Carlyn Ferrari, PhD
PhD, African and African American Studies
Assistant Professor
Email: cferrari@seattleu.edu
Phone: 206-296-5420
Building/Room: Casey 510-18
Carlyn Ferrari CV (PDF)
Biography
I am a San Francisco Bay Area native, and I began my career in higher education working as an academic success counselor mentoring first-generation and underrepresented students. I received my Ph.D. in Afro-American Studies from the W.E.B. Du Bois Department of Afro-American Studies at the University of Massachusetts Amherst where I was awarded the Esther Terry Award for the Distinguished Doctoral Dissertation in Afro-American Studies (2018).

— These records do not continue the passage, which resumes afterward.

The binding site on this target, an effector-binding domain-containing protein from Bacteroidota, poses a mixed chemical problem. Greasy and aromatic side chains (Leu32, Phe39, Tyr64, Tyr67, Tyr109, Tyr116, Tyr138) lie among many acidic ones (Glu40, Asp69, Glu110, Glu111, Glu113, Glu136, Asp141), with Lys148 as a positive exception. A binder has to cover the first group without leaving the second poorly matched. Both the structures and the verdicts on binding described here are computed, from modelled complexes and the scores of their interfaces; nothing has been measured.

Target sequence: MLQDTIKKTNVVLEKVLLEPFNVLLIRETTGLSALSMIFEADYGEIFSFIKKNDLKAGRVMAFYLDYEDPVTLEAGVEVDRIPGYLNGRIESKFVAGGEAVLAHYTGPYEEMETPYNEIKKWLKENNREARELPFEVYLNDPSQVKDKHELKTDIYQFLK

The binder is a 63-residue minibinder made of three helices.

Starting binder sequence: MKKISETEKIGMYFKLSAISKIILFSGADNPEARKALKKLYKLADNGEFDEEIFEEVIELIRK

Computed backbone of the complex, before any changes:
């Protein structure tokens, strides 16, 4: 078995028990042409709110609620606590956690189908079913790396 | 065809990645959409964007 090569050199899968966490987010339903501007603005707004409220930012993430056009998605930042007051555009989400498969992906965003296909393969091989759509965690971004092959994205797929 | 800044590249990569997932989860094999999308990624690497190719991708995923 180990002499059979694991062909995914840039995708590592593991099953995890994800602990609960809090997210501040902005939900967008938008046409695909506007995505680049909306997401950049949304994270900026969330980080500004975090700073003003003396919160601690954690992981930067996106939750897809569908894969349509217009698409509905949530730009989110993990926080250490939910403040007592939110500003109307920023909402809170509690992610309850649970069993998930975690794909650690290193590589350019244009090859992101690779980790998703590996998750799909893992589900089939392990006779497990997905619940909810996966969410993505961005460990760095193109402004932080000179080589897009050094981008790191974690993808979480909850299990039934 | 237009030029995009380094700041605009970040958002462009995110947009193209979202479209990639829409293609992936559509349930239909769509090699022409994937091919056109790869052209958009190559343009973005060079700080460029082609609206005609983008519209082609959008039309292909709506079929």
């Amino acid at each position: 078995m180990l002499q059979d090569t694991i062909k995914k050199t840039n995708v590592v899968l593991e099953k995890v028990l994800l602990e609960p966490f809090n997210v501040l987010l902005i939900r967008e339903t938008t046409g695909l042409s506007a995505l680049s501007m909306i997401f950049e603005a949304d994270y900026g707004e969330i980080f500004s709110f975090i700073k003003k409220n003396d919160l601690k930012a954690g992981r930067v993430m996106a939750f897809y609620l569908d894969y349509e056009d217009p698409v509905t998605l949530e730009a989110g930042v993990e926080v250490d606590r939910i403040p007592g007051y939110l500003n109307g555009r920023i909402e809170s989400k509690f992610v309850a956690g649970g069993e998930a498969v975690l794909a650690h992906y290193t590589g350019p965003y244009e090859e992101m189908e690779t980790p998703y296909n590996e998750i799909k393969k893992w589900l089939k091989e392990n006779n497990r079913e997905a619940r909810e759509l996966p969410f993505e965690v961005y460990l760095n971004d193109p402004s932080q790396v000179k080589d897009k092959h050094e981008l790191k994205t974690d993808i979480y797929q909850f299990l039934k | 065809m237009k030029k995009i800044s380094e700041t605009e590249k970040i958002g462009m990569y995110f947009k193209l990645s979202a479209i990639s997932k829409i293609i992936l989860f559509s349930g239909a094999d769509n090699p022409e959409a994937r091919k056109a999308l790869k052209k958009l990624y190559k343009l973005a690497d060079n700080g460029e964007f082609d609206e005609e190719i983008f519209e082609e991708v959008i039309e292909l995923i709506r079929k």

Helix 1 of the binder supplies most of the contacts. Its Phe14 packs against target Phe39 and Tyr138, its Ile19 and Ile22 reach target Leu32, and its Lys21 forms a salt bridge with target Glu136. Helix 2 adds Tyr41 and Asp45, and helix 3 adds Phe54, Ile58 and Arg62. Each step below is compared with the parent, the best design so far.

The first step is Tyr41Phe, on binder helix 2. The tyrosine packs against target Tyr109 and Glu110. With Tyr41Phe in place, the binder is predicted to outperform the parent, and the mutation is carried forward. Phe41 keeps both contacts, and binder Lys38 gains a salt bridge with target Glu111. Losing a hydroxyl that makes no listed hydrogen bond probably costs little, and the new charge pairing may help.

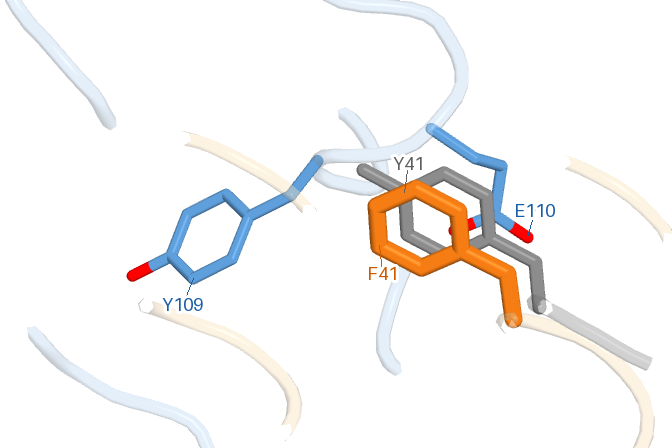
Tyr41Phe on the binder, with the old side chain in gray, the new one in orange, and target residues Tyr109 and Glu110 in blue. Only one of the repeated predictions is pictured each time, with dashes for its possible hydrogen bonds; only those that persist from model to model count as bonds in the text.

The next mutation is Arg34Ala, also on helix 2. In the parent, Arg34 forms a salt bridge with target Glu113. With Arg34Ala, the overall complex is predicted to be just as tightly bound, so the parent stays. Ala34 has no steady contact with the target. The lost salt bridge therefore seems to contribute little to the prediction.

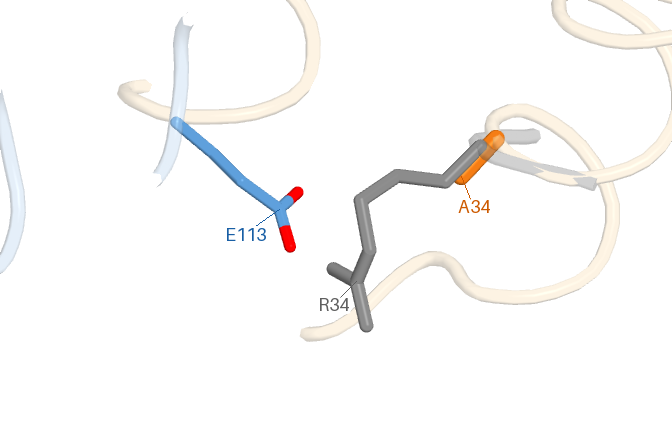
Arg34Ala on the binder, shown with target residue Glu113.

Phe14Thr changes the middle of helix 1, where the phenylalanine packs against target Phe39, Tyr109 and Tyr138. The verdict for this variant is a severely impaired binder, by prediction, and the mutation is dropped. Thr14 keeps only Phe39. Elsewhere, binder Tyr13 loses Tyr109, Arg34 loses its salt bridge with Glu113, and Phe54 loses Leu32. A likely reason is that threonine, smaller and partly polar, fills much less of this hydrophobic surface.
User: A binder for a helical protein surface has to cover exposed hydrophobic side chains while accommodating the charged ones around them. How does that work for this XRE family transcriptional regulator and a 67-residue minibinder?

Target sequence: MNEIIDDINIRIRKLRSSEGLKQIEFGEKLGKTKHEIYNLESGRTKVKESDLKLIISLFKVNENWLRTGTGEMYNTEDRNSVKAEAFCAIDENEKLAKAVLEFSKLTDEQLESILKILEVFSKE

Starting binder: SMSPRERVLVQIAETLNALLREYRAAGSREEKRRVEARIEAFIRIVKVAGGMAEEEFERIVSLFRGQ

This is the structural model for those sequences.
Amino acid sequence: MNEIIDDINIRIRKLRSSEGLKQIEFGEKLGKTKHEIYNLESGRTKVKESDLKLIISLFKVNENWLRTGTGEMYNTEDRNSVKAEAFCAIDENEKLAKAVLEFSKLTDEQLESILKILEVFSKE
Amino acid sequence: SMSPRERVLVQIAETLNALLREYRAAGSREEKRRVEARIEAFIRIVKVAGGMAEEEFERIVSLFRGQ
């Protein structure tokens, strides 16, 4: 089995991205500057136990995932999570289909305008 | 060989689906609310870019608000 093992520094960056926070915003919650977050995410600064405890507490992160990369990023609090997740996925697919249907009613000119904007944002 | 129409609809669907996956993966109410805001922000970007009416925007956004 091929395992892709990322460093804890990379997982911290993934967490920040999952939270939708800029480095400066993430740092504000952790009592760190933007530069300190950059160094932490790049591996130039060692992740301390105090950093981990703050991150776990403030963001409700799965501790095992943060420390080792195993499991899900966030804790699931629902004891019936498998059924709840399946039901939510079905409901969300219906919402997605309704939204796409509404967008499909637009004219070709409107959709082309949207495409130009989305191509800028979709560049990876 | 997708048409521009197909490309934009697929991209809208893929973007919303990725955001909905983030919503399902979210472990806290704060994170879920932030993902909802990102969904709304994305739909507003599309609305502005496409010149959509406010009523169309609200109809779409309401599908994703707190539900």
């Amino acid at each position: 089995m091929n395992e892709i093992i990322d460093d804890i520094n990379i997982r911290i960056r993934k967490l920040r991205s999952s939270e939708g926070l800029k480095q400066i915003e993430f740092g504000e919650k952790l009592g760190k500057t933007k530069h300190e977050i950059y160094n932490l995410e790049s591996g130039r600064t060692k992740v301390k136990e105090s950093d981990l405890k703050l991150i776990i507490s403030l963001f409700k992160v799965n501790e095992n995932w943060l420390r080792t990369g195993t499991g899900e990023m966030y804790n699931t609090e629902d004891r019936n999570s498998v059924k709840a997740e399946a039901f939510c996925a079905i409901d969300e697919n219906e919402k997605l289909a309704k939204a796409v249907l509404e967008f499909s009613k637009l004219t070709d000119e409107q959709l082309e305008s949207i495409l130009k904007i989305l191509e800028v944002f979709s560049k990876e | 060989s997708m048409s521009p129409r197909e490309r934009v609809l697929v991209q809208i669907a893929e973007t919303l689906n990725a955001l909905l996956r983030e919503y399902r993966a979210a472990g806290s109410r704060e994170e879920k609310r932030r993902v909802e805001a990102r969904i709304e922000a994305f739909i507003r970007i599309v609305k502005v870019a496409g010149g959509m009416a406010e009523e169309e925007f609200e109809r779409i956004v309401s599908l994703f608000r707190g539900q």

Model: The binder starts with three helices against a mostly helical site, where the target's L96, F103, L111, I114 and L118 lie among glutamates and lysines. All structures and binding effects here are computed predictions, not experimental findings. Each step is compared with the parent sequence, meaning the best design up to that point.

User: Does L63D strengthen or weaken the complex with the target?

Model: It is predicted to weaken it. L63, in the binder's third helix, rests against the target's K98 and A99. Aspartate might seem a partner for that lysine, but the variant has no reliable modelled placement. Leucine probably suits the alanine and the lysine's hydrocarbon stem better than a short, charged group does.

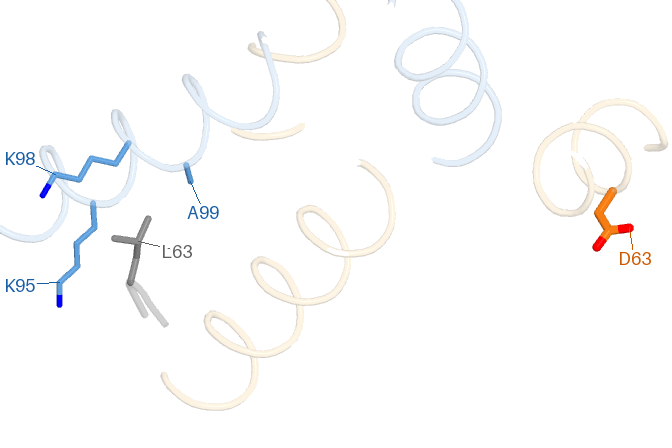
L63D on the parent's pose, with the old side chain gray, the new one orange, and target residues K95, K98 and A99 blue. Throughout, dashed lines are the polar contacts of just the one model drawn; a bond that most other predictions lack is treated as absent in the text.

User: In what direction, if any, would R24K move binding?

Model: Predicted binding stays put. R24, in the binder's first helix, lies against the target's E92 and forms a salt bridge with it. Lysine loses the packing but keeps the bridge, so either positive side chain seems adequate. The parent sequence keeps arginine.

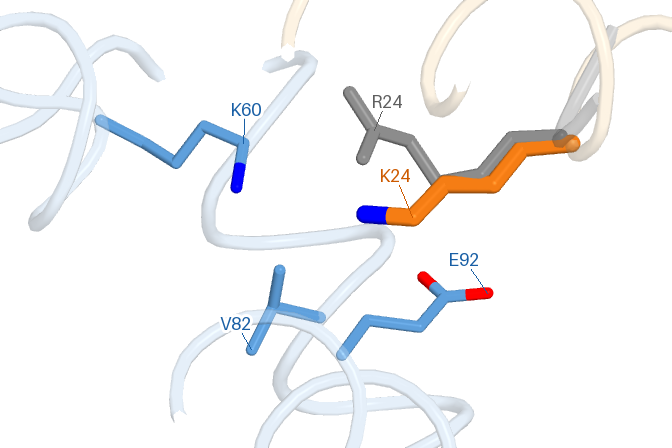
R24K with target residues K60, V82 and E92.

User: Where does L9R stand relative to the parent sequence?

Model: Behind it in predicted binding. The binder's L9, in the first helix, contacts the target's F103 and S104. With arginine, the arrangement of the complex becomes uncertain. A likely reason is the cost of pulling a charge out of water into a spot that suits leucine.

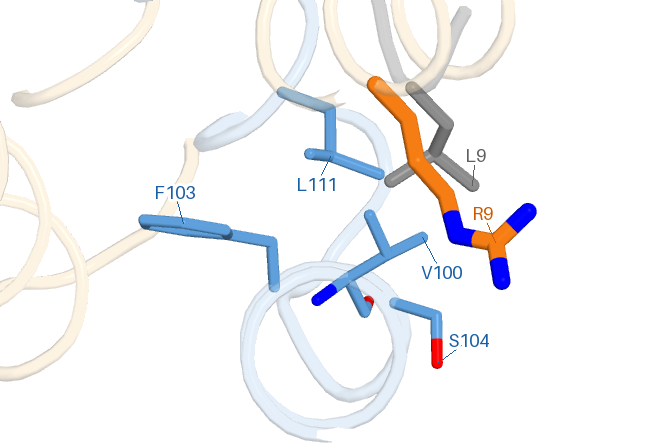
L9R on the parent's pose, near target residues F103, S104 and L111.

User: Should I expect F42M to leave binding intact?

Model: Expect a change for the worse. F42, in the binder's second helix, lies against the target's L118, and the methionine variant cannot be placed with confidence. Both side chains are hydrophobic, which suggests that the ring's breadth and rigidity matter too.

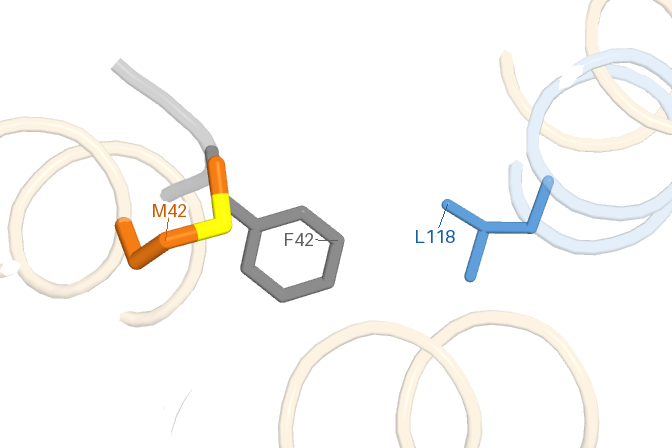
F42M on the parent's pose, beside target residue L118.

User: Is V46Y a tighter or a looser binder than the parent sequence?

I also earned graduate certificates in Advanced Feminist Studies and African Diaspora Studies. The courses I teach reflect my interdisciplinary training in the fields of history and women, gender and sexuality studies. I specialize in twentieth-century African American literature and culture with a particular interest in Black women’s literary studies. In my research, I explore the intersection between Black feminist thought and literary ecocriticism. For me, Black women’s literary studies is more than an academic endeavor or scholarship. Black women writers have saved, affirmed, and sustained me. They have given my life meaning, and they remind me to care for myself daily. In my research, I am interested in how Black women theorize the natural world, so I explore the relationship between Black feminist thought and literary ecocriticism. My book about poet and civil rights activist Anne Spencer entitled Do Not Separate Her from Her Garden will be published by the University of Virginia Press in fall 2022. My scholarship has been supported by the Institute for Citizens and Scholars Career Enhancement Fellowship, the William A. Elwood Fellowship in Civil Rights and African-American Studies at the University of Virginia, the Joyce Avrech Berkman Endowed Fund for Outstanding Feminist Scholarship, and the W. E. B. Du Bois Center Post-Doctoral Fellowship at the University of Massachusetts Amherst. Outside of academia, I live for Janet Jackson and Prince, so you can find me lost in thought meditating on the poetics of Rhythm Nation and Paisley Park.